In 2020, Panthera launched a campaign called "Leopard Spotted" to encourage wearers of leopard print to promote awareness of the animal's plight on social media and donate to conservation efforts via a royalties system. Kaplan told The New Yorker, "We're not interested in discouraging people from using leopard print. To the contrary, what we want to do is make people understand that, while celebrating the leopard, they can also give back. If royalties were paid for any fashion statement like this, there would be more than enough money to save the leopard."

In February 2026, to celebrate the 20th anniversary of the founding of Panthera, Kaplan and co-owner, Panthera Chairman, Jon Ayers, sold the drawing Young Lion Resting by Rembrandt for $17.8m with the proceeds going to benefit the organization. The Sotheby's auction shattered the record for the most expensive drawing by the 17th-century Dutch painter previously set at $3.7m for The Bulwark De Rose and the Windmill De Smeerpot.

==Distinctions==
In March 2014, Kaplan was awarded the rank of Chevalier in the Ordre national de la Légion d'honneur of France, the country's highest civilian distinction. In presenting the decoration, the French Ambassador to the United States, François Delattre, said of Kaplan: "Through your multifaceted life and your support for an incredible array of causes, I believe you are the very definition of a game changer and Renaissance man - a young Renaissance man: as Chairman of the Y, as an environmentalist in Brazil, as an entrepreneur, a historian, a philanthropist, an art collector and a politically engaged individual." He was later promoted to the rank of Officier.
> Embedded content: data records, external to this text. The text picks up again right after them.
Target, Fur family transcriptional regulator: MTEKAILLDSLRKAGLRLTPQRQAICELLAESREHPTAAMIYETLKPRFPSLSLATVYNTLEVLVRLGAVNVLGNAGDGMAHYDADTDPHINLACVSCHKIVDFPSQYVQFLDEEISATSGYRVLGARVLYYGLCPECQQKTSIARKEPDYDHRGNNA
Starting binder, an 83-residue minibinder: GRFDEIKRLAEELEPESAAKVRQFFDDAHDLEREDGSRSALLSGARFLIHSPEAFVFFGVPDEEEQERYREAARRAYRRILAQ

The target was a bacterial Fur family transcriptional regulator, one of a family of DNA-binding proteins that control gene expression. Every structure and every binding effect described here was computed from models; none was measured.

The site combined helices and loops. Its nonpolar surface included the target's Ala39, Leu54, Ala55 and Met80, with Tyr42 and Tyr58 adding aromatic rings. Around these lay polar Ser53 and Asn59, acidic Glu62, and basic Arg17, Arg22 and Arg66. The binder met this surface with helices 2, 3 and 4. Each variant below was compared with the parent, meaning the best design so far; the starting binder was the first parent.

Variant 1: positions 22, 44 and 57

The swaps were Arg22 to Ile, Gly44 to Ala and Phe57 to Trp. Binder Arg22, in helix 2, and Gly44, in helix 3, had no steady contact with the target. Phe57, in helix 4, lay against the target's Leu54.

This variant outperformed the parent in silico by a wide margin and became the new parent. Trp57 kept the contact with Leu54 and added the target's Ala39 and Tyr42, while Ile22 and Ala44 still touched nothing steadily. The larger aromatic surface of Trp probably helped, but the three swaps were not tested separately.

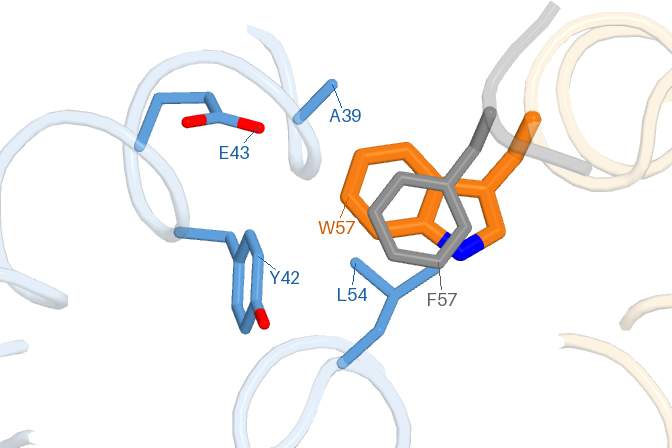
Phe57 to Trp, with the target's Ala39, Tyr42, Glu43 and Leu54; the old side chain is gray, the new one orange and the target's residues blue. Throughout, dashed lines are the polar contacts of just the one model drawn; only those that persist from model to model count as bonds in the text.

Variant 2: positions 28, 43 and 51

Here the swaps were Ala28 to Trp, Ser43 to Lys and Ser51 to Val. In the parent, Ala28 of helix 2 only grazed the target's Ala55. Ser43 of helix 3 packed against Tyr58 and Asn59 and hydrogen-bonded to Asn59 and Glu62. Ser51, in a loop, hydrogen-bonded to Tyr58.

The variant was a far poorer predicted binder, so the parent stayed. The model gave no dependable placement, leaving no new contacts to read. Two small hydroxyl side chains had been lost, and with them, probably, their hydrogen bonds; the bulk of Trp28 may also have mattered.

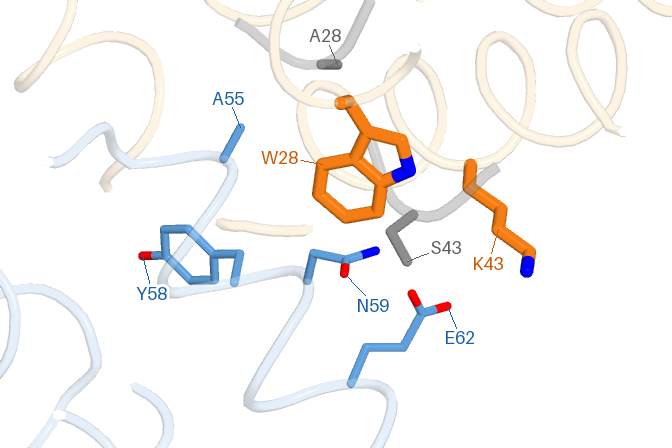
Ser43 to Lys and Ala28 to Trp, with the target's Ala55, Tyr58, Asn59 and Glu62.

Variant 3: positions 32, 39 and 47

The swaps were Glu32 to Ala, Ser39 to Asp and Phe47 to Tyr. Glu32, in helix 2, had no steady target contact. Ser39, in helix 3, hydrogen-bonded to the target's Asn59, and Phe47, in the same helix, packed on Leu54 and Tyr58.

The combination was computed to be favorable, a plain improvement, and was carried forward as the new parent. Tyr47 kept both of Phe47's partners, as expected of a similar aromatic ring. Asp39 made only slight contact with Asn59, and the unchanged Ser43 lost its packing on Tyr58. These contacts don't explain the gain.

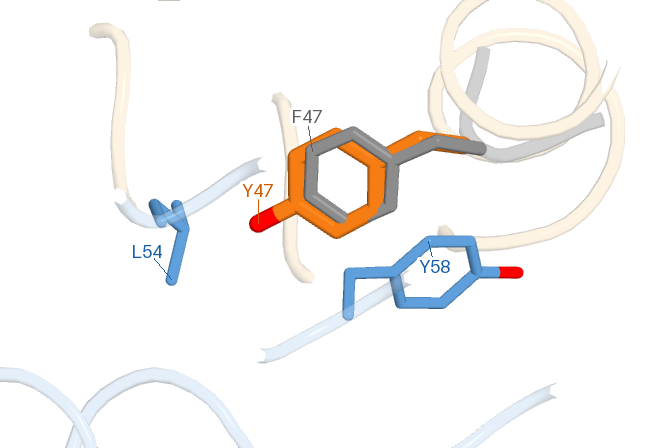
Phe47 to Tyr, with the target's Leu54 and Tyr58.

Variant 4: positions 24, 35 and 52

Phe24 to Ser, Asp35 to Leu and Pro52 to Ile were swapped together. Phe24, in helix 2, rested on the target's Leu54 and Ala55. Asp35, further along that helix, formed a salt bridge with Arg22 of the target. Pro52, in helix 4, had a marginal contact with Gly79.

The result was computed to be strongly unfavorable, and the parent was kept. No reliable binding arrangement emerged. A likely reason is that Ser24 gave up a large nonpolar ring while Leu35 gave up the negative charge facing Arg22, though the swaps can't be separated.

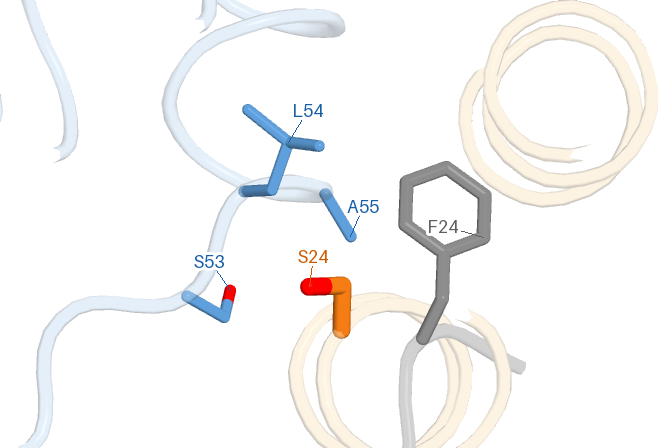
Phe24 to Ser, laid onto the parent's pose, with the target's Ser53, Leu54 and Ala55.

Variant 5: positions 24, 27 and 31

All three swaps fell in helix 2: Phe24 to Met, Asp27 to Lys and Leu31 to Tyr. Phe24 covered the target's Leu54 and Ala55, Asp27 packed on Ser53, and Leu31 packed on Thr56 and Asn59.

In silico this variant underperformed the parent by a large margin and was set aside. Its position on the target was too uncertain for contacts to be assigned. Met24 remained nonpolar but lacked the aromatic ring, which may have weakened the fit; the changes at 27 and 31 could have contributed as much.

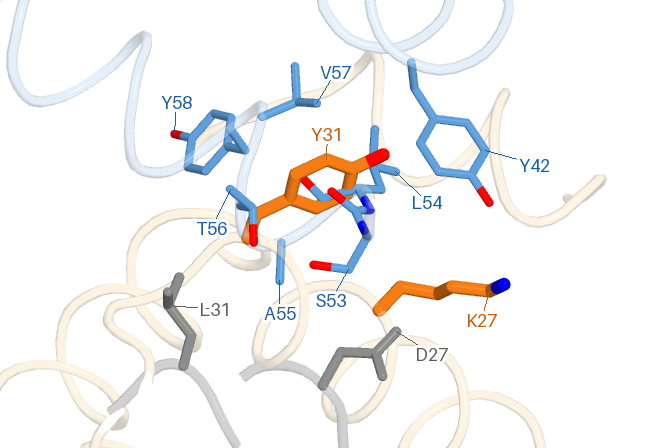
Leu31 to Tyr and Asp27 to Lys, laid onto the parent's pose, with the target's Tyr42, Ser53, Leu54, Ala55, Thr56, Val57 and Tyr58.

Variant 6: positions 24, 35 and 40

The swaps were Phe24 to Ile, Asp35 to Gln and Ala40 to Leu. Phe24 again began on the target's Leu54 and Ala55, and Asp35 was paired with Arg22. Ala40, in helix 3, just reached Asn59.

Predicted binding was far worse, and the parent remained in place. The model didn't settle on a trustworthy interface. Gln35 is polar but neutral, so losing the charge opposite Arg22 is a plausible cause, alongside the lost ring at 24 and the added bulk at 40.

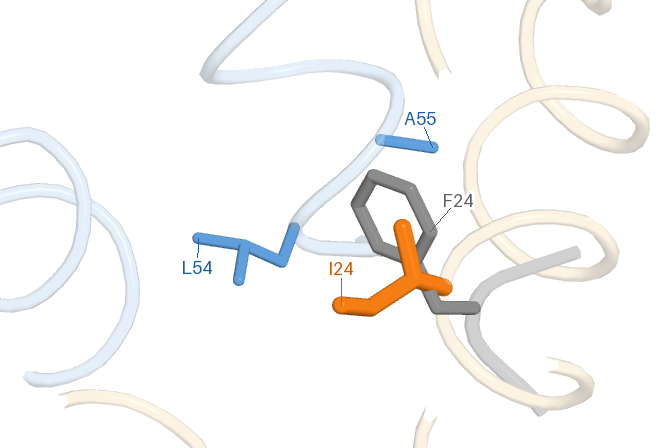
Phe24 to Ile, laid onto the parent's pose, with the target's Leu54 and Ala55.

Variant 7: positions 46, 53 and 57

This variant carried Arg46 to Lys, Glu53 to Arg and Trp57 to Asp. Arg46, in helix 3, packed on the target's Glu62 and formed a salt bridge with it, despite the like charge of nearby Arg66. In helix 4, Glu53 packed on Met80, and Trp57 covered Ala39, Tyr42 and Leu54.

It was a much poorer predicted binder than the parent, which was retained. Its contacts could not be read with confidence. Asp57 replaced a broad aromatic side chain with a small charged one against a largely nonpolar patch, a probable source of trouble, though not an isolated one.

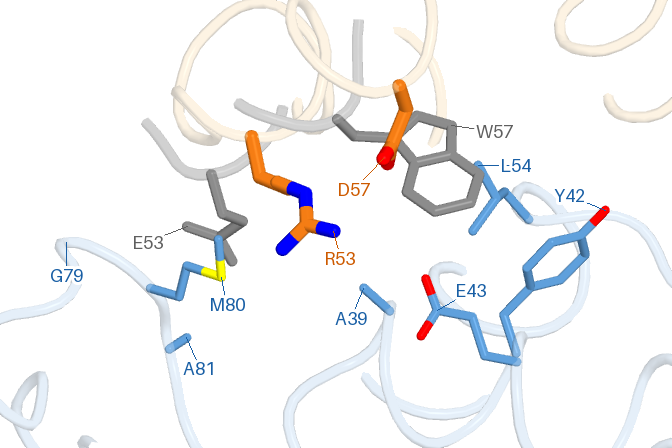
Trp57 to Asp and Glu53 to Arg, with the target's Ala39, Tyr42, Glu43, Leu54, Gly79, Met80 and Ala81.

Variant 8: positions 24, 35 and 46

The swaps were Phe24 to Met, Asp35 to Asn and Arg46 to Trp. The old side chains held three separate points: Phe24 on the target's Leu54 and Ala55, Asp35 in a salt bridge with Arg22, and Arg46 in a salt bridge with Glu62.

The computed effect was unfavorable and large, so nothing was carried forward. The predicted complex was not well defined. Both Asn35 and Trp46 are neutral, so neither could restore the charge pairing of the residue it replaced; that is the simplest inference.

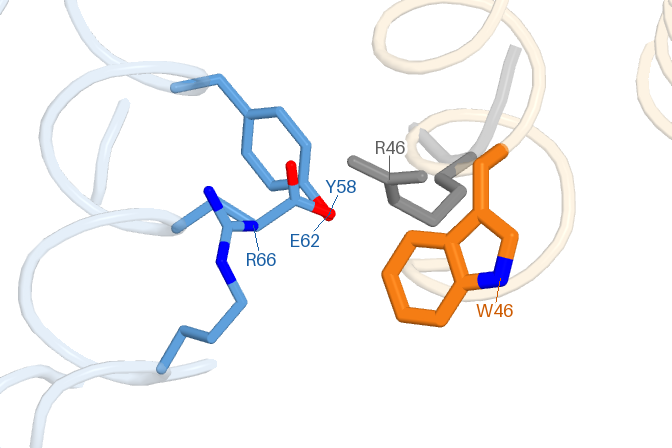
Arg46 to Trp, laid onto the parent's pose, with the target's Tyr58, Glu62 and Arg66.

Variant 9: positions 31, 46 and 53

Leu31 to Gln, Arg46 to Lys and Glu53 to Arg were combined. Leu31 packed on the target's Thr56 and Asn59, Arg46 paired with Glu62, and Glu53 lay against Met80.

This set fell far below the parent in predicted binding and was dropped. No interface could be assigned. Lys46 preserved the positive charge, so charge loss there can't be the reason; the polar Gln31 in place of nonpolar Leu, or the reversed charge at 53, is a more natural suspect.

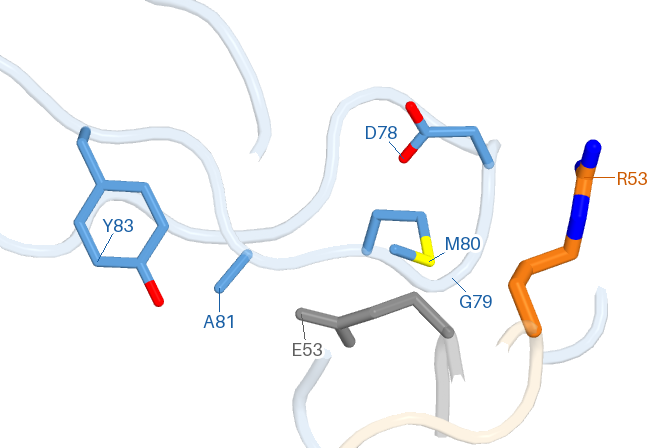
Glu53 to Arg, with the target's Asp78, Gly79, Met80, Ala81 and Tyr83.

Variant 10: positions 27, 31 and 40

In March 2017, Kaplan was decorated as a Commandeur in the Ordre des Arts et des Lettres by France's Minister of Culture, Audrey Azoulay, at a ceremony at the Louvre Museum. The award was given in recognition of the Kaplan family's contribution to the arts in France as well as globally.

In September 2018, Kaplan was awarded the rank of Officer in the Order of Orange-Nassau for his efforts in disseminating Dutch culture and building bridges between people through art. Renée Jones-Bos, Ambassador of the Netherlands to Russia, presented the distinction to Kaplan in the Saint Petersburg office of Mikhail Piotrovsky, Director of the Hermitage Museum.

==Personal life==
Kaplan is married to Dafna Recanati Kaplan, daughter of Israeli artist Mira Recanati and investor Leon Recanati. They have three children.